PROVIDED MATERIAL:
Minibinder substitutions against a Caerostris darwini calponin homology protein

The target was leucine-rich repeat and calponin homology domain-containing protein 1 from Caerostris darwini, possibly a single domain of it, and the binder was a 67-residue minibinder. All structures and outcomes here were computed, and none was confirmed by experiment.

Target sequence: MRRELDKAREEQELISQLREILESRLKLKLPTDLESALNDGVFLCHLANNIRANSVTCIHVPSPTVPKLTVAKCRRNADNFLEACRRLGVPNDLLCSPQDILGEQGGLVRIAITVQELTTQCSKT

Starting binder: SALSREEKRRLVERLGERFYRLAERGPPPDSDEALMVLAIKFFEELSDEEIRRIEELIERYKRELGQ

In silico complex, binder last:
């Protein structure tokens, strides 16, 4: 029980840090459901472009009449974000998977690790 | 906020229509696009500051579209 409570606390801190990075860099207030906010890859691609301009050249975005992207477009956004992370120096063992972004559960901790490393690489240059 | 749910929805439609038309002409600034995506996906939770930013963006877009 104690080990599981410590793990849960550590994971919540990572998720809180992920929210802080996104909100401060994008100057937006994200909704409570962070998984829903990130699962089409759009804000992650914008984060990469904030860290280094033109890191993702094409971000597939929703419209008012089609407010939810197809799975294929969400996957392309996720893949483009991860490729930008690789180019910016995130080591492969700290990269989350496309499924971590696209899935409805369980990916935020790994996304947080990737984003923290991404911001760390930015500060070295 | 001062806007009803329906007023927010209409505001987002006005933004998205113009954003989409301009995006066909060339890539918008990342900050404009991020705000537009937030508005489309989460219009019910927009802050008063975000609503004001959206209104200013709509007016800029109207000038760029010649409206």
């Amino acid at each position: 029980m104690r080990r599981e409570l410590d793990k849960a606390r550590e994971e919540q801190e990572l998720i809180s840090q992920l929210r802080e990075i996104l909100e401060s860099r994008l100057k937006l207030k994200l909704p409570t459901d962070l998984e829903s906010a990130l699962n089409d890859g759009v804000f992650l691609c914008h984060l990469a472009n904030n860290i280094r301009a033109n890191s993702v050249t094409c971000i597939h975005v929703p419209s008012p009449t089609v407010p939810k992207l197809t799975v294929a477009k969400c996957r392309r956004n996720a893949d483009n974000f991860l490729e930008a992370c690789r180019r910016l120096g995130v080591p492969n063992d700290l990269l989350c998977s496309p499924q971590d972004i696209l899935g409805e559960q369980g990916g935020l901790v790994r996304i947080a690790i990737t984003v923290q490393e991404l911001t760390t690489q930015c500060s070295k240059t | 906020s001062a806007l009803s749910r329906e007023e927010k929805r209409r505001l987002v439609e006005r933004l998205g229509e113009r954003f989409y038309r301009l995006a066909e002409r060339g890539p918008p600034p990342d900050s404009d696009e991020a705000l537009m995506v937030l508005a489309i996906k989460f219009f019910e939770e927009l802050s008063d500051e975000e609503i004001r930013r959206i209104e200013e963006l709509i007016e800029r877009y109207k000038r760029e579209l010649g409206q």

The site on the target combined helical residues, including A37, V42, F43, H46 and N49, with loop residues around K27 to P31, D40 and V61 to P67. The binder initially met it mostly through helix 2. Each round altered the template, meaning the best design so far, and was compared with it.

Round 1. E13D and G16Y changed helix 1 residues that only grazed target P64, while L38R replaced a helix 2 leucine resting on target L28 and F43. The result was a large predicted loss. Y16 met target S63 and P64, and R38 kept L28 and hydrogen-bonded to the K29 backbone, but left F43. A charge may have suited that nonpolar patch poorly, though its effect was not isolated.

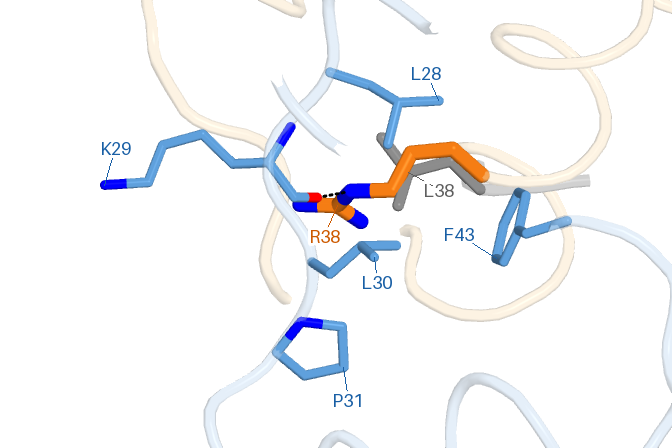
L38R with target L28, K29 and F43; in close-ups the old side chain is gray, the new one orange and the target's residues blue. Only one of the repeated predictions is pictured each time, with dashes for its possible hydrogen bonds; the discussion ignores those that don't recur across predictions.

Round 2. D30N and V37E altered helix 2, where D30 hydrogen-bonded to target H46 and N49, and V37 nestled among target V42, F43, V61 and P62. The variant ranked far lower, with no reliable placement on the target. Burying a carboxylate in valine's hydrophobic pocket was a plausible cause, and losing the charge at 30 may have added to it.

TASK ITEM:
Exactly the lines above from the one with "The target was" to the one with "In silico complex, binder", both included, are to be quoted; leave the rest out.

RESPONSE AREA:
The target was leucine-rich repeat and calponin homology domain-containing protein 1 from Caerostris darwini, possibly a single domain of it, and the binder was a 67-residue minibinder. All structures and outcomes here were computed, and none was confirmed by experiment.

Target sequence: MRRELDKAREEQELISQLREILESRLKLKLPTDLESALNDGVFLCHLANNIRANSVTCIHVPSPTVPKLTVAKCRRNADNFLEACRRLGVPNDLLCSPQDILGEQGGLVRIAITVQELTTQCSKT

Starting binder: SALSREEKRRLVERLGERFYRLAERGPPPDSDEALMVLAIKFFEELSDEEIRRIEELIERYKRELGQ

In silico complex, binder last:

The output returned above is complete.